BRIEF DESCRIPTION OF THE DRAWINGS FIG. 1 is a spectrum of a signal processing process of the basic method of the present invention, FIG. 2 is a block diagram of the signal processing of FIG. 1, and FIG. 3 is a block diagram of the present invention. FIG. 1 shows an embodiment and shows a demodulation method in a block configuration. 12 …… Bandwidth limiting filter (BPF), 13 …… A / D converter, 14,15 …… Sign converter, 16,17 …… Interpolator, 18,19 …… Wave shaping roll-off filter, 20 ……
Carrier wave phase rotation correction circuit, clock extraction circuit and AG
Block diagram of C circuit.

Continuation of front page    (72) Inventor Yasufumi Takahashi               1-280 Higashi Koigabo, Kokubunji-shi               Central Research Laboratory, Hitachi, Ltd.                (56) References IEEE Transactions                 on Communication               s, vol COM-25, No. 2, P               238-250 (1977)

Claims (1)

(57) [Claims] A carrier desired band signal that has been digitally phase-modulated or digital quadrature amplitude modulated is sampled at a predetermined frequency fs, the discrete signals (fs, Nfs ...) At the time of sampling are separated into two series, and the separated discrete signals are respectively separated. A demodulation method for demodulating to obtain I and Q components of a baseband signal, in which the carrier frequency fc of the carrier band signal is set to a frequency twice or more the modulation bandwidth (BW) of the carrier band signal.
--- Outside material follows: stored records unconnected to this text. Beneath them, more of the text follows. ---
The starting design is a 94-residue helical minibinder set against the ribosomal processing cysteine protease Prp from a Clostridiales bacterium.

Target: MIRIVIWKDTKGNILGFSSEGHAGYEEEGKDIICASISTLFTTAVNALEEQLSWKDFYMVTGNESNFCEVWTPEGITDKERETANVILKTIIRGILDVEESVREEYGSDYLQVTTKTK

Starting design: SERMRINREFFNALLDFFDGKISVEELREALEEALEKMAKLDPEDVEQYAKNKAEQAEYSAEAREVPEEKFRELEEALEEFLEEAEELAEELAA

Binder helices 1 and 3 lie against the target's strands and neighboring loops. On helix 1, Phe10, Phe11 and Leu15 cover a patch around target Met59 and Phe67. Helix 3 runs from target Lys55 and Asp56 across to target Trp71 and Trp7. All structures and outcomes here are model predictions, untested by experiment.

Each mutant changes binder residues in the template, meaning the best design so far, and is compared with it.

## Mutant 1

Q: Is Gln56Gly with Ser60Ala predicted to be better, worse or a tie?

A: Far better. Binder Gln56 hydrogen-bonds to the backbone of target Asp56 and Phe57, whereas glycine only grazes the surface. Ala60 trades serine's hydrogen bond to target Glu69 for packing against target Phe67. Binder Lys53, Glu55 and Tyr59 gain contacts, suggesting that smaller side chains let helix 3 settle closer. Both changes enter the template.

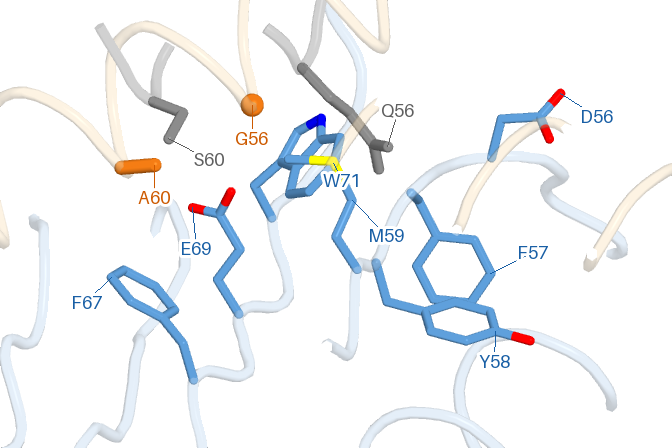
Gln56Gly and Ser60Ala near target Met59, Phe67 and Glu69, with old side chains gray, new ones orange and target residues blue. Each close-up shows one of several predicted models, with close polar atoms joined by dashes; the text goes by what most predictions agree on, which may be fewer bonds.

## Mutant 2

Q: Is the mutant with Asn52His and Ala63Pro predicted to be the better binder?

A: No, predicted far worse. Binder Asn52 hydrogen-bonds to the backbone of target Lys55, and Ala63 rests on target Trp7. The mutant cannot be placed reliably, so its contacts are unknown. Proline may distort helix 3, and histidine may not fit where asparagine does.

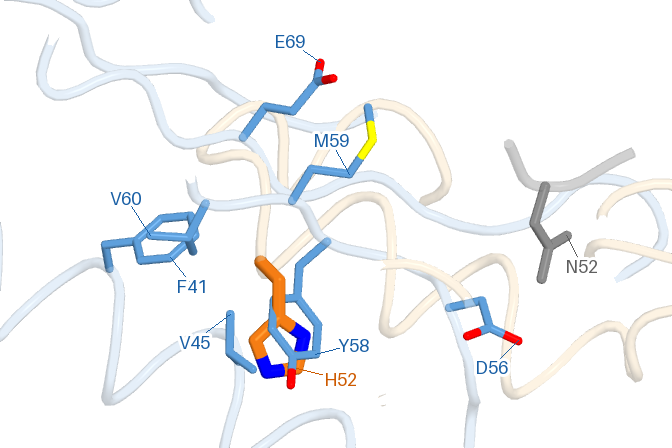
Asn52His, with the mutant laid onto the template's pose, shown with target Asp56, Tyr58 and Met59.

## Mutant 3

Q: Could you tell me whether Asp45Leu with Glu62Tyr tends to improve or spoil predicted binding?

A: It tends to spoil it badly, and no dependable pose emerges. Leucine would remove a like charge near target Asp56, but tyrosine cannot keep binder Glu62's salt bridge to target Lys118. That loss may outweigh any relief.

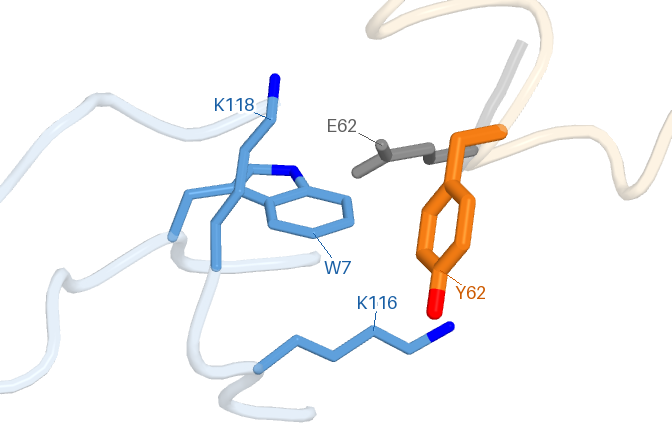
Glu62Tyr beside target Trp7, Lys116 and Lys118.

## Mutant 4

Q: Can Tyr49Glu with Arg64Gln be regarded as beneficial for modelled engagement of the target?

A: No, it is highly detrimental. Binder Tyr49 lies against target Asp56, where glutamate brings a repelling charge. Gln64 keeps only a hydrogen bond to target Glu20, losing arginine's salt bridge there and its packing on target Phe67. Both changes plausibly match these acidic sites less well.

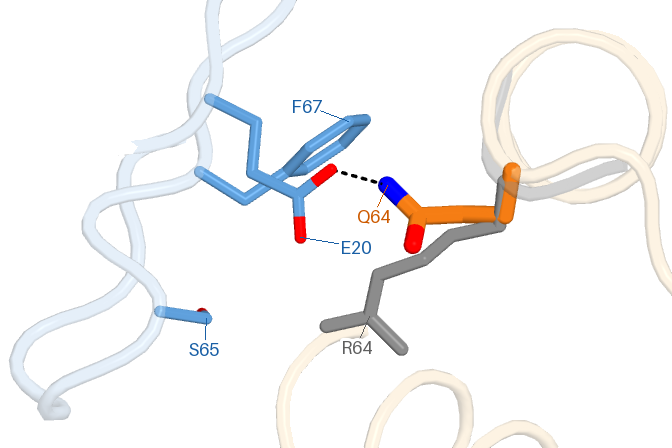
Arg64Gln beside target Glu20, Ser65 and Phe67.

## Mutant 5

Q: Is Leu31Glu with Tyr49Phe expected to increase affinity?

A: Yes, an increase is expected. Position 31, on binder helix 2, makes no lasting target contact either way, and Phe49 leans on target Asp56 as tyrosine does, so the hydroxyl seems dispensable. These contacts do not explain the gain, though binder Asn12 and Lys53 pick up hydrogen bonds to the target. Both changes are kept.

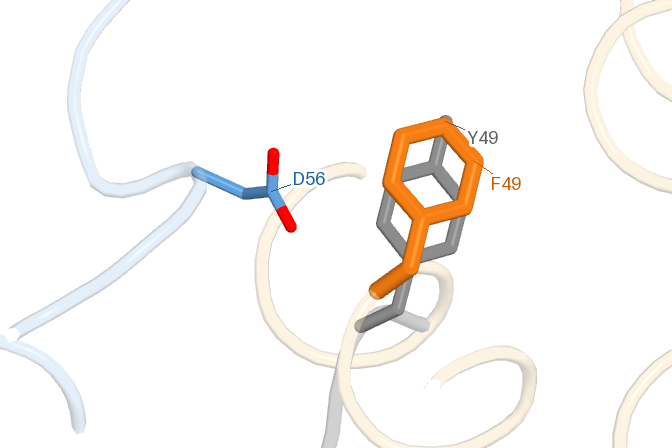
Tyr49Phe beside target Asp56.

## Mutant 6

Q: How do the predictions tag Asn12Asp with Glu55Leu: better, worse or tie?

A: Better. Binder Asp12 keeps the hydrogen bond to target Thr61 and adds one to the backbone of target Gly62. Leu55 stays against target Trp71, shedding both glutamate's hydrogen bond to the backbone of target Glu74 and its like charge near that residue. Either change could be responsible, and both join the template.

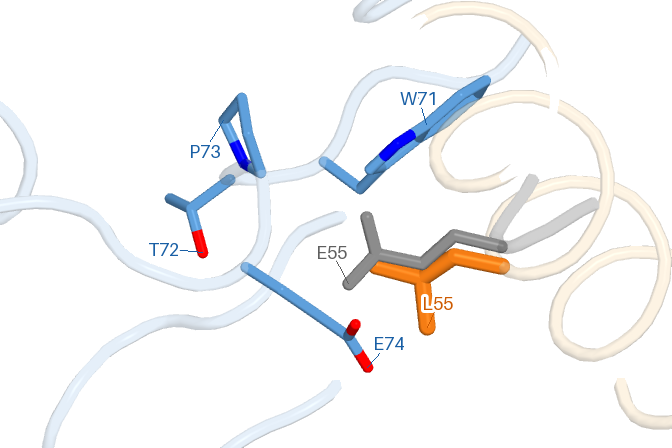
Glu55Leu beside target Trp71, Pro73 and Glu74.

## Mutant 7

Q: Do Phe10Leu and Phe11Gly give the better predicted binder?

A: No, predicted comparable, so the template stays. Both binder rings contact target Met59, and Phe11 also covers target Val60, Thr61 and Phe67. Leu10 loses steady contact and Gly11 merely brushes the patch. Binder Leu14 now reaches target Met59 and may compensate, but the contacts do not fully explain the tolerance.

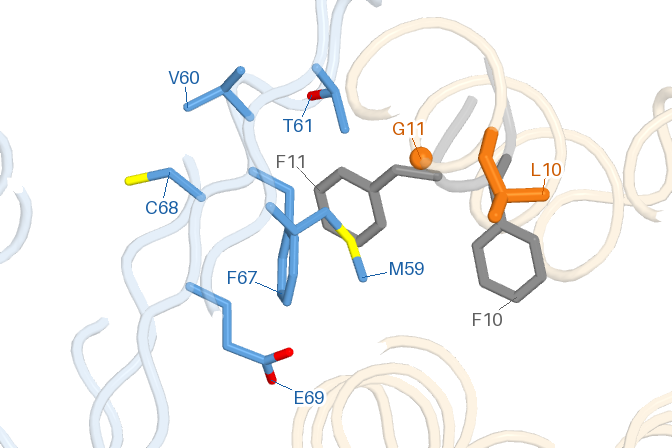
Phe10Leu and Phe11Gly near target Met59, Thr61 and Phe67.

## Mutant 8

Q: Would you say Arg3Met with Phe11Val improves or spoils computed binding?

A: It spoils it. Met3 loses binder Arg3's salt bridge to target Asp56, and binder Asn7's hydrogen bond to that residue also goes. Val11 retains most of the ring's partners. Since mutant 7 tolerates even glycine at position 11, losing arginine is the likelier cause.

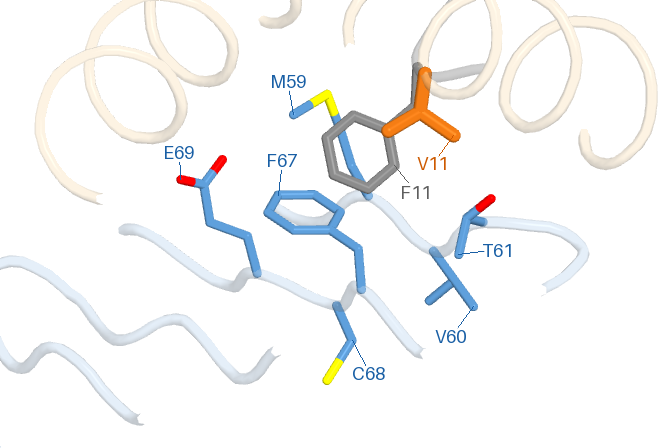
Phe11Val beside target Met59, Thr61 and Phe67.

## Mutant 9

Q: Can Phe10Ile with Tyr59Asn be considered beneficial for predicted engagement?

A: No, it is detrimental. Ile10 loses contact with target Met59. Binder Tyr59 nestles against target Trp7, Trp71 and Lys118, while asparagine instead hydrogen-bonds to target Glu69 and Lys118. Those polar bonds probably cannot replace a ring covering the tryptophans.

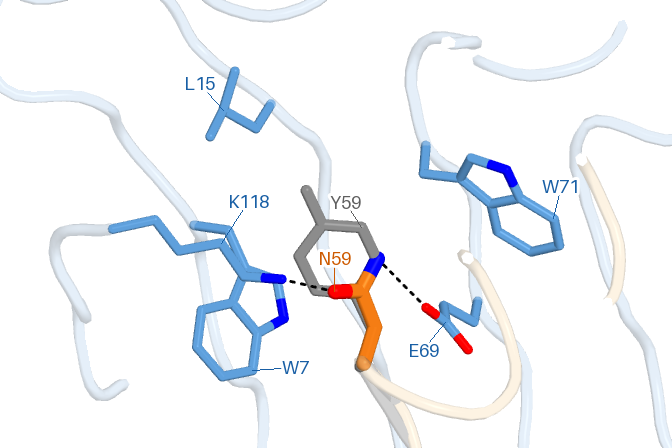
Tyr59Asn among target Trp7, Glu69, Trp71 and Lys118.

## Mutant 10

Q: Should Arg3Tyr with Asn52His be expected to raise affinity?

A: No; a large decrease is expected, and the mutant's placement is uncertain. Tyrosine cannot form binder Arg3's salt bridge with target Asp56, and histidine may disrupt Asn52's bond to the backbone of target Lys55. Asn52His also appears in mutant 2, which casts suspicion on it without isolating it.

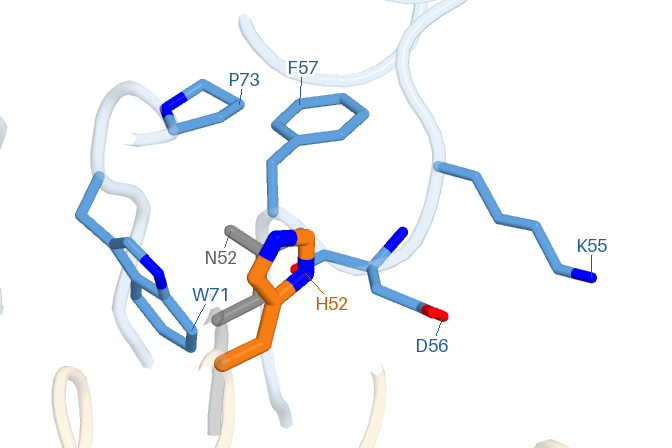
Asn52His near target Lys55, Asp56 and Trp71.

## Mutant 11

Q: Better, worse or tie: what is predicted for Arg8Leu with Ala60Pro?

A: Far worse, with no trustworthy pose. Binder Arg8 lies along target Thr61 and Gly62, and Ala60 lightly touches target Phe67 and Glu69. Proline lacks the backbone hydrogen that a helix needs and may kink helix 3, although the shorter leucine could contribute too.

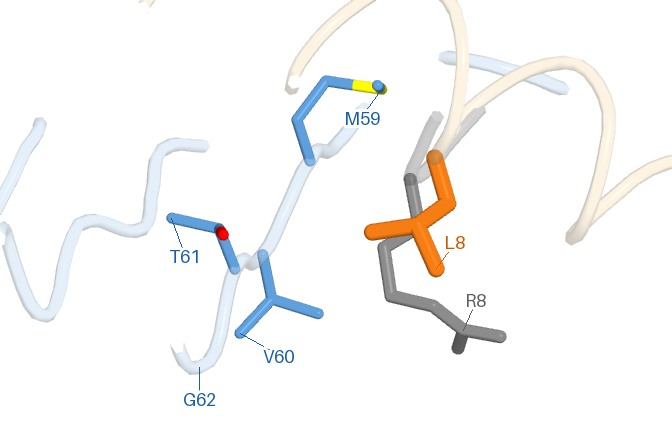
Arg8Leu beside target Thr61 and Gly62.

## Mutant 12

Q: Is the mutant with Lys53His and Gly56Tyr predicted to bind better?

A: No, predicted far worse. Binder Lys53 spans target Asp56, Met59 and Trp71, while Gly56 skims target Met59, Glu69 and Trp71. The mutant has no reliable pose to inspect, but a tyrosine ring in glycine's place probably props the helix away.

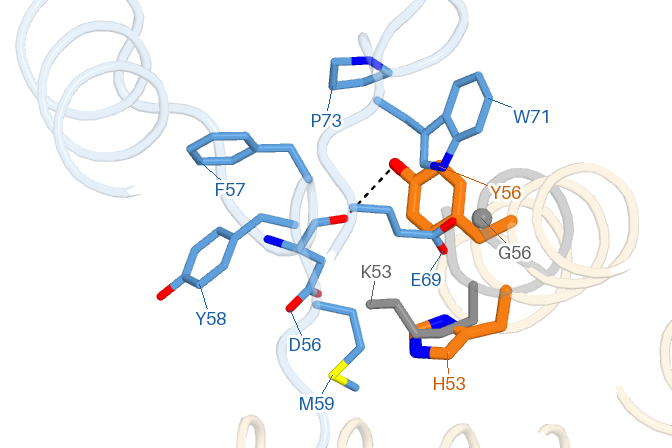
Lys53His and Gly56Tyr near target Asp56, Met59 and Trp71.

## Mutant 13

The carrier frequency fc is a condition that a frequency obtained by adding 1/2 or more of the modulation bandwidth to a frequency that is an integer multiple (N × fs) of the converted frequency fs, and that the carrier frequency fc is Set so that the condition of
A demodulation method characterized by being configured so that digital processing can be performed from a discrete signal sampled by fs. 2. The carrier frequency fc of the carrier band signal is set such that discrete signals obtained by sampling the band signal at the sampling frequency fs are alternately separated into two series one by one in time. The demodulation method according to claim 1. 3. The carrier frequency fc is 3. The demodulation system according to claim 2, wherein the I and Q components are obtained as baseband signals by alternately inverting the positive and negative signs of the two sequences one by one.